L.A.: So we can say that Celle represents a kind of workshop where artists and craftsmen work together?
G.G.: I also like to describe it like that; a kind of interdisciplinary workshop.
L.A.: We are above all interested in the difficult relationship between nature and architecture, which seldom succeeds in expressing itself in the best way, at least not from an architectural standpoint.
G.G.: The environmental art collected in Celle is certainly the artistic expression which is closest to architecture, to the point that we were initially uncertain as to how to name the initiative: Archi-sculpture, instead of Environmental Art. Italian and foreign architects visit Celle all the time, and in the year 1996 The park of Celle received the prestigious international prize of AIAPP (Associazione italiana di architettura del paesaggio) as the most important private park in Italy. The work titled “Theatre Space Celle”, by Beverly Pepper, has been declared a ‘Homage to Pietro Porcinai‘.
L.A.: And Alessandro Mendini created a work in 2012, “Mechanical tree“.
G.G.: That story sounds like a fairy tale, and it began in a very curious way. I contacted Mendini on the suggestion of my children, who wanted us to meet. This took place in the autumn of 2011 and it immediately proved to be a very positive experience, the creative energy emanating from the large firm of the architect brothers, Alessandro and Francesco Mendini, has invested me, making me want to return as soon as possible. In fact, not much later I returned once again in that magical place, and I was struck by a drawn album, in which Alessandro had illustrated, point by point, the subjects we had exchanged ideas on, concerning art and design, during my previous visit.
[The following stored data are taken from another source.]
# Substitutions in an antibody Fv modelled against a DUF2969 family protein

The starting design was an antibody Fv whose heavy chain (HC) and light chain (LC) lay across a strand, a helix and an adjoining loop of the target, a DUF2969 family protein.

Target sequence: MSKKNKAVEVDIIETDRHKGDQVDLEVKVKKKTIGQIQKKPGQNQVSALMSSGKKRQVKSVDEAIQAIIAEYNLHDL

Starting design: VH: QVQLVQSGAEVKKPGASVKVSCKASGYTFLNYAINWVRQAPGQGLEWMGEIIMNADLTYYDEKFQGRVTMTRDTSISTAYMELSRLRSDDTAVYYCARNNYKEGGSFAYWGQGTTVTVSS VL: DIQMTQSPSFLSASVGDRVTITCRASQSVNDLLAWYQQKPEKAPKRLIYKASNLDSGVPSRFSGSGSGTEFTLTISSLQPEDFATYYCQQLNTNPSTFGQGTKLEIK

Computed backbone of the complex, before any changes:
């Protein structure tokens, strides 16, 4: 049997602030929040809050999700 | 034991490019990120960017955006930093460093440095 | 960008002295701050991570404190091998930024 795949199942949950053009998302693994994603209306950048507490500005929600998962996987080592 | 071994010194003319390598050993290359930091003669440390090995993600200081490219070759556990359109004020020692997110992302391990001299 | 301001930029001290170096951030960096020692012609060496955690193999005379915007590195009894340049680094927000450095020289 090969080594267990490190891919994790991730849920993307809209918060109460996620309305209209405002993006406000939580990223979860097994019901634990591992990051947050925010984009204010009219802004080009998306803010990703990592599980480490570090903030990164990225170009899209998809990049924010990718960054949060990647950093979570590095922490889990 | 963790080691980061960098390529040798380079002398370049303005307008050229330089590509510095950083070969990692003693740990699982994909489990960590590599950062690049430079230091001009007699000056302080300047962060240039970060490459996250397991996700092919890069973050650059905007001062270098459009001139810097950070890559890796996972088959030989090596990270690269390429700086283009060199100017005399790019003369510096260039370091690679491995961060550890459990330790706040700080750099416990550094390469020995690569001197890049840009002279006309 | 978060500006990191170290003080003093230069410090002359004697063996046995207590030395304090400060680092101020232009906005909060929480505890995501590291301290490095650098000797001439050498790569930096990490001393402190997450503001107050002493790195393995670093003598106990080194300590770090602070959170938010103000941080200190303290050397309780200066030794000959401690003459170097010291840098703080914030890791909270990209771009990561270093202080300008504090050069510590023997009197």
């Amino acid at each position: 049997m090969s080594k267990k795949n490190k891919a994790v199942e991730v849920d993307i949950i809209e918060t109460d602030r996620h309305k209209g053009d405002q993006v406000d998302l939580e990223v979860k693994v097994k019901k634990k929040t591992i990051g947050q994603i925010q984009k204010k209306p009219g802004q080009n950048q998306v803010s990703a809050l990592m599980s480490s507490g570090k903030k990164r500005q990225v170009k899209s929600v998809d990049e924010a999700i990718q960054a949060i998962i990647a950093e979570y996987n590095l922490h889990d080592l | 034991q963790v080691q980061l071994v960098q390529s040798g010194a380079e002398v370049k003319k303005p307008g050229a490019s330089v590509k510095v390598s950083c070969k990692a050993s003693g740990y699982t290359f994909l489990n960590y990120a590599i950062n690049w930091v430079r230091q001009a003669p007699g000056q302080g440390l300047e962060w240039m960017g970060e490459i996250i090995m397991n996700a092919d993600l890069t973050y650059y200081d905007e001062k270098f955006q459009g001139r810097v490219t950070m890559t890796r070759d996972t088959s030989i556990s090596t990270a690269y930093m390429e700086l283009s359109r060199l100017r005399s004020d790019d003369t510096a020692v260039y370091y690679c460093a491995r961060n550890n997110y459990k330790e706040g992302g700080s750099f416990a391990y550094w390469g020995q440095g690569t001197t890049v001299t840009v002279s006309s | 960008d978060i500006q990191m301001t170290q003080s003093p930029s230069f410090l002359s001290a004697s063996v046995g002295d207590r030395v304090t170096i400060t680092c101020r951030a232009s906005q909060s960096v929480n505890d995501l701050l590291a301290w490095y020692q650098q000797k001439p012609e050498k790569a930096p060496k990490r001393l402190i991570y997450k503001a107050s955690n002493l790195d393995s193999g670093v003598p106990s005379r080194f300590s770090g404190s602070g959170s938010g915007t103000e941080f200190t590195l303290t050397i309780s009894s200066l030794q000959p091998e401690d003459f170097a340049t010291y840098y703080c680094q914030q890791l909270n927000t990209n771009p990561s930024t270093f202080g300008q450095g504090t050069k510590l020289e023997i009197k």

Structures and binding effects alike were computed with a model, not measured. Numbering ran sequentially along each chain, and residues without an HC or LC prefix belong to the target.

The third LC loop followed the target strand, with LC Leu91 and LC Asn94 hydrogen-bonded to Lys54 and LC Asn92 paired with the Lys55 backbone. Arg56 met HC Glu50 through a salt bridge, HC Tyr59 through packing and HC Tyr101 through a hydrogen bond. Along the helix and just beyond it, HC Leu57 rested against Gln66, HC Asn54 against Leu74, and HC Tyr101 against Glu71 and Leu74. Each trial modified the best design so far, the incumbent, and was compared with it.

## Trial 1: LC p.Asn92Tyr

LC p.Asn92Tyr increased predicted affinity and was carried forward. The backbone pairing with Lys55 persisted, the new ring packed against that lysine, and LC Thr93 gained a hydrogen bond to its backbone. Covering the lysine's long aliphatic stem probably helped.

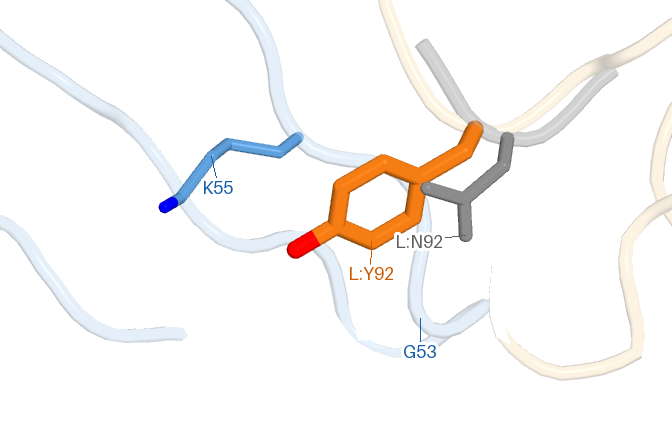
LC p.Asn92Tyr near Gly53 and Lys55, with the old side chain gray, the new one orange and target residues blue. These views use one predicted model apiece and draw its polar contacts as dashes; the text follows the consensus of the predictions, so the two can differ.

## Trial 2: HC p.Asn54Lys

On that occasion Mendini told me that he knew of a garden in Celle, in which all my friends in the art world had chosen a plant, thus creating a kind of vegetal sacrarium. He asked me if also he could find a place by choosing a plant, but unfortunately the garden is reserved to those of my friends who had turned seventy in the year 2000. And as he was born in 1931, it was impossible to make such an exception. One day when I returned to his studio, he showed me a project for a tree in steel, telling me that I would not have any problems with installing it in the midst of all the others, with the following writing below: “I apologize, Giulio, for not being born in 1930!”
L.A.: How many sculptures are currently installed in the park?
G.G.: They are forty-eight environmental works in the park, and thirty in the historical buildings. The time required to realize an environmental work varies from a minimum of three to four months, up to a maximum of two years. The one by Abakanowicz has taken 9 months, no more and no less, just like the birth of a child!